1. not y (not a distraction) = not x (not gay); consequently
2. y (distraction) = x (gay); thus,
3. If x, but not x, then z.

A result cannot occur conditioned on the simultaneous existence and nonexistence of "x". Because Sam is gay, Dungy will always assume he will be a distraction. [Again, if Sam were a first round talent, superstar then no gender based discrimination occurs. The gender based discrimination occurs only because Sam's talent does not outweigh the distraction caused by his gayness].

Discrimination is not inherently illegal - we could not function if we did not discriminate between good and bad, right and wrong. The question is not "Is Dungy discriminating based on gender preference?" b/c he is. The onlyquestion is whether this type of discrimination is permissible.

In the NFL is gender-preference based discrimination right or wrong in your book? Simple question.

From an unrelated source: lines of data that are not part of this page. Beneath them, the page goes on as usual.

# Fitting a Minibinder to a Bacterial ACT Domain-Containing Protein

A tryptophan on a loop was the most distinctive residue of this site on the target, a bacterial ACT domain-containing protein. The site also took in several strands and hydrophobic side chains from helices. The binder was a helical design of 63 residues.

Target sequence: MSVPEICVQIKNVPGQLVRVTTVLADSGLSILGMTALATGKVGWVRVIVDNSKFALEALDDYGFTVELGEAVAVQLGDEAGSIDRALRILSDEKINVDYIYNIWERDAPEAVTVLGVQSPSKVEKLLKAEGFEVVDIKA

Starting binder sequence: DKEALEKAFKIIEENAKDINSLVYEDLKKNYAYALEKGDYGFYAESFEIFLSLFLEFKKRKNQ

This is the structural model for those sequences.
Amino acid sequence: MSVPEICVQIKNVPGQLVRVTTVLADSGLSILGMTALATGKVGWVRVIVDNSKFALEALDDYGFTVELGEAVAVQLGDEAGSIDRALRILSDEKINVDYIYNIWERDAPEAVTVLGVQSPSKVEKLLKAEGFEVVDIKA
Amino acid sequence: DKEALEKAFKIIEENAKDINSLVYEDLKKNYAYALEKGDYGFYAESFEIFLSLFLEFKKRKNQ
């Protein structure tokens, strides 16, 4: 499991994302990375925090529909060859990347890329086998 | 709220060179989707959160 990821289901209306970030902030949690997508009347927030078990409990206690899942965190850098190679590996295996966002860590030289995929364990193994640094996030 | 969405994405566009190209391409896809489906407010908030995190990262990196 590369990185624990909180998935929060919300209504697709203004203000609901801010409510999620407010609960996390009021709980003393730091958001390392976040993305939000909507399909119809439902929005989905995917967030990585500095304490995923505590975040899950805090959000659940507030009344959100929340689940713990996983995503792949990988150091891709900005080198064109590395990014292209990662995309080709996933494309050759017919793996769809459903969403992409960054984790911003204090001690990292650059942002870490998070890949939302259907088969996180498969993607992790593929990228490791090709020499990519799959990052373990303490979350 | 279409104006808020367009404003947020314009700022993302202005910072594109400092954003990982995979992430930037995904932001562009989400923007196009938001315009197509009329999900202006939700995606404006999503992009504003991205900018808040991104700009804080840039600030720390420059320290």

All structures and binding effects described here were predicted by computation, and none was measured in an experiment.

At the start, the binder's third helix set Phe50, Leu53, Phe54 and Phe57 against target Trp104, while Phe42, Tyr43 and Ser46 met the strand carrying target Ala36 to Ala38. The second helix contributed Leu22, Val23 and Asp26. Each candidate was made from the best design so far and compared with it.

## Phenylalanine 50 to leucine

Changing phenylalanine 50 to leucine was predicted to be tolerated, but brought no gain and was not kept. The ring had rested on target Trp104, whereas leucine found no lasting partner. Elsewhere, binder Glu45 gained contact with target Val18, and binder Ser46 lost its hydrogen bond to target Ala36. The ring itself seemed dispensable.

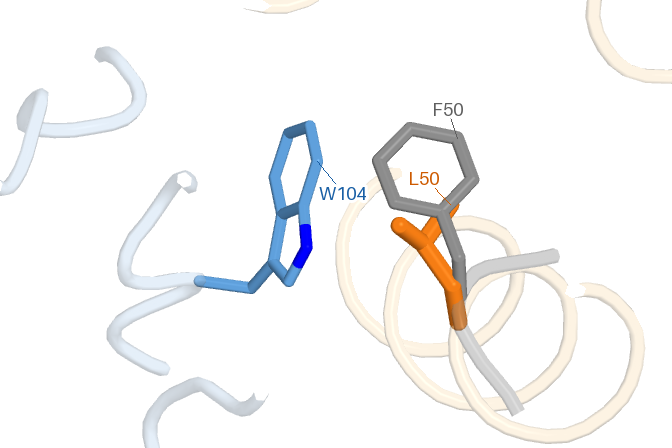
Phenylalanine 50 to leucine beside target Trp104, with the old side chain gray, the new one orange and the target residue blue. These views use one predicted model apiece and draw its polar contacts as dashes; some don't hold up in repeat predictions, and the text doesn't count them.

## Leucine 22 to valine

Is it okay to say, "Your homosexuality will be a distraction that outweighs your talent so I will not sign you"? [Again, from a different era - under this reasoning, it was fine to discriminate against marginal black players in the era of segregation b/c their distraction caused by their skin color outweighed their talent level].
To both of your questions( Is it okay to say, "Your homosexuality will be a distraction that outweighs your talent so I will not sign you?", and "Can I cut a more talented player who will cause a distraction based on their gender-preference to retain a lesser talented player who creates no such distraction?"), absolutely. You can do whatever the heck you want to improve your football team, as long as it's within the NFL rules. Sort of like how kids on the playground always pick certain kids last because there are other kids who will ultimately help them win more. It may not be the kindest, or in Sam's case if he had remained unsigned or gets cut, the most popular by public opinion, but if you think a player will bring more distractions than he's worth, you can absolutely cut him or not sign him, gay or straight.

Your post leads me to believe that you think that if Sam is one of the best 53 on the Rams' team, he should remain on the team even if the distractions become so fierce that their locker room divides(unlikely, I know, but play along.) And the only reason you would keep him is because he's gay and it would be discriminatory to cut him. If Sam were straight and he became that big of a distraction, you would cut him immediately, even if he were one of the best 53, am I right?